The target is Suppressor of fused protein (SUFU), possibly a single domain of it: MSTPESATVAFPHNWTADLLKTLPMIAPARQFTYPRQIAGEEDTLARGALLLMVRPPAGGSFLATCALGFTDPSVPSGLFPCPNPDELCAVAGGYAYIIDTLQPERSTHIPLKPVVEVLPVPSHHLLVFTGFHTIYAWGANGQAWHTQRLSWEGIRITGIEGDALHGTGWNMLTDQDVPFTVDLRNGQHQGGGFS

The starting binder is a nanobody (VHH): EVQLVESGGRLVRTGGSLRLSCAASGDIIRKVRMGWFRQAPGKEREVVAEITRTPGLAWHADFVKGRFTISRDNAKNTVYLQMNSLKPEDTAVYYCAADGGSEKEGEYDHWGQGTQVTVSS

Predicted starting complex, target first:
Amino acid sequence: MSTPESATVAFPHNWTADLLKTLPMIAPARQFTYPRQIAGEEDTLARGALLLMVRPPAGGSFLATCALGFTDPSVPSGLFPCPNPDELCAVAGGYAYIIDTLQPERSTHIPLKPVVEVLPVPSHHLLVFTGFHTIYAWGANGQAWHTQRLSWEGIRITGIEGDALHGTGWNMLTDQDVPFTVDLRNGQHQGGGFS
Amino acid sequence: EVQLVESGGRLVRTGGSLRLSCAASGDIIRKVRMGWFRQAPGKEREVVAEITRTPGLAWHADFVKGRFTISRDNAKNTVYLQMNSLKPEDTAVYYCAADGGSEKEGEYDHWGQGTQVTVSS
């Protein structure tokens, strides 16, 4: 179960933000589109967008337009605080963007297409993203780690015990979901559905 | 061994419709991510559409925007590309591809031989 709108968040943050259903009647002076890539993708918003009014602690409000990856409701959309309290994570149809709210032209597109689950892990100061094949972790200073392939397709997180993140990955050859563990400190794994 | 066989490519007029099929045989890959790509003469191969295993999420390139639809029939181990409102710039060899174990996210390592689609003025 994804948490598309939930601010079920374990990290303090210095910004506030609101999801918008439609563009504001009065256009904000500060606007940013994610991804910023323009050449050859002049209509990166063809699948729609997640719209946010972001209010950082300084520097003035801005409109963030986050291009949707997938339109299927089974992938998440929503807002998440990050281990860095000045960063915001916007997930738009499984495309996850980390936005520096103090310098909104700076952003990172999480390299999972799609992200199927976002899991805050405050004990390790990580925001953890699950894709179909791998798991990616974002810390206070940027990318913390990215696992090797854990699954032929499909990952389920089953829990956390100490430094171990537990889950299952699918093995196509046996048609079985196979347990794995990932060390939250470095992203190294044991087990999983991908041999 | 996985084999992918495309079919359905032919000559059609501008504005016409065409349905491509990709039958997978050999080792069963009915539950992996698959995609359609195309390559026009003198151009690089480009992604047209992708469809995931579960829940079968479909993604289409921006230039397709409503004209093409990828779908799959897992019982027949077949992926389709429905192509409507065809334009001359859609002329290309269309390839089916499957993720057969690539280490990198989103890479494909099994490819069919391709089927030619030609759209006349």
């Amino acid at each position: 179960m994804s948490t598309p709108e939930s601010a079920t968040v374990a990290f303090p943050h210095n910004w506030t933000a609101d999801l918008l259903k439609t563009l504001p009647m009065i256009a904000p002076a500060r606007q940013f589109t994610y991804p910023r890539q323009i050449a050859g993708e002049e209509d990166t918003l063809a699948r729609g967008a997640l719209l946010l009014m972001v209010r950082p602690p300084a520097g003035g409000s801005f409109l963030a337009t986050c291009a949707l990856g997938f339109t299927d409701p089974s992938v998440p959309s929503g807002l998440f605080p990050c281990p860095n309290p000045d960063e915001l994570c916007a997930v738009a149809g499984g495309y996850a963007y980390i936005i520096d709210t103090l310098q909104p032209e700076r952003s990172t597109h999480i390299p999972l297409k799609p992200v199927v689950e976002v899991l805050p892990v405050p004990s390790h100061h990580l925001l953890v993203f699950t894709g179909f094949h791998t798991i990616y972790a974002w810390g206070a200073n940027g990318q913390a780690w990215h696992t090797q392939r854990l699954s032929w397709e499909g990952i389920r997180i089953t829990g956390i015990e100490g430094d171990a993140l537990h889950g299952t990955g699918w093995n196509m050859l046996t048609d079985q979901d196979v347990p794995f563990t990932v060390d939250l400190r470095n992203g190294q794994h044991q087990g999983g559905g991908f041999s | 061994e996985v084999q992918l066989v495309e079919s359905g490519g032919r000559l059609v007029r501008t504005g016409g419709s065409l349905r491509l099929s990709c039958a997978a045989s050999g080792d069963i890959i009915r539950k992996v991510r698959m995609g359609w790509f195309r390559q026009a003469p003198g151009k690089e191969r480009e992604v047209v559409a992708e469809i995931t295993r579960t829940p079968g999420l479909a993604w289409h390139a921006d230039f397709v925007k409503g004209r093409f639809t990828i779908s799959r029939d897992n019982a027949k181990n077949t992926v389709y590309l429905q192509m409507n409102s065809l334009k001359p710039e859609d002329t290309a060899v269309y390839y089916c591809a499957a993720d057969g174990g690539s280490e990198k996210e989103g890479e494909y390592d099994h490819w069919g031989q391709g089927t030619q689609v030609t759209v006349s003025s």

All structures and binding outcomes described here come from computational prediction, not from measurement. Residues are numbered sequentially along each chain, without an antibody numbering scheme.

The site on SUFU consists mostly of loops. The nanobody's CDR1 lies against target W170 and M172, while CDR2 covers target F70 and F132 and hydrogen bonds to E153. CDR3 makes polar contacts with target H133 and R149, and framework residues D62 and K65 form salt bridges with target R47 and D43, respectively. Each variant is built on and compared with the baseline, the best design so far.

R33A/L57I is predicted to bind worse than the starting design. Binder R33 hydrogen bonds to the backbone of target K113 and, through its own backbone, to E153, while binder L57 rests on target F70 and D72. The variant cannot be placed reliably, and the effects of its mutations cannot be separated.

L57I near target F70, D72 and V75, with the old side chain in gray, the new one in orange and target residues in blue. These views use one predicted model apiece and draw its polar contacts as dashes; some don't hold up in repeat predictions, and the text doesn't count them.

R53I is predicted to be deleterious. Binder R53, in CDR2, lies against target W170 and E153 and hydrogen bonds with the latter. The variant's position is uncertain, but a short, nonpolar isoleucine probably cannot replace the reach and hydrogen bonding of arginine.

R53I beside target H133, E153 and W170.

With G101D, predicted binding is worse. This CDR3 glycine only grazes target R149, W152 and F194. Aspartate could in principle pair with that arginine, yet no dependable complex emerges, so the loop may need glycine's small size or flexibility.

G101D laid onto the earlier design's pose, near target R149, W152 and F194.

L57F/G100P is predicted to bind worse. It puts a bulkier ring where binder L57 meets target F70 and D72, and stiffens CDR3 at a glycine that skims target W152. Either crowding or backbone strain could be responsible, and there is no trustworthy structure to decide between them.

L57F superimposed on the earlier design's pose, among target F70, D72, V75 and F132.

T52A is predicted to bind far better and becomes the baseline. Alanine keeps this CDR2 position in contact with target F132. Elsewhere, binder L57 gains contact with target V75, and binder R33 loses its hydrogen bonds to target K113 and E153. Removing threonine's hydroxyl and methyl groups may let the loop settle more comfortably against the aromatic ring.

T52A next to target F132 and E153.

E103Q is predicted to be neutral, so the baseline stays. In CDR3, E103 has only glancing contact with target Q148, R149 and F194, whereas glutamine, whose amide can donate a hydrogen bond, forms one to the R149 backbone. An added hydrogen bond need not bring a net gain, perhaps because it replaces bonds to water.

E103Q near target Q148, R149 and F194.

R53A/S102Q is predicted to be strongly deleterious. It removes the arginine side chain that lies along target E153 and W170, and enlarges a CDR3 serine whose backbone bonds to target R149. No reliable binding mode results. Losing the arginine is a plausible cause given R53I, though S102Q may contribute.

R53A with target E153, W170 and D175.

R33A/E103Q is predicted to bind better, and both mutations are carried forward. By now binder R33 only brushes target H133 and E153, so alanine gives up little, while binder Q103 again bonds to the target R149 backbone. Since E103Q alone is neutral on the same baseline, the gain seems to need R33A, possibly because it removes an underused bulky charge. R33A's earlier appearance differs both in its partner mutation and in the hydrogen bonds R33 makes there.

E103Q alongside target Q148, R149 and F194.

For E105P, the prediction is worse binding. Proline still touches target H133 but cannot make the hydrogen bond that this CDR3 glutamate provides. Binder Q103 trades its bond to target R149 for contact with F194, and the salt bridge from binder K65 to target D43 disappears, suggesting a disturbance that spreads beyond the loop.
● ● ● ●
### What you are asked to do
Throughout the data above, report every line that contains the string "near".

### Exercise solution
L57I near target F70, D72 and V75, with the old side chain in gray, the new one in orange and target residues in blue. These views use one predicted model apiece and draw its polar contacts as dashes; some don't hold up in repeat predictions, and the text doesn't count them.
G101D laid onto the earlier design's pose, near target R149, W152 and F194.
E103Q near target Q148, R149 and F194.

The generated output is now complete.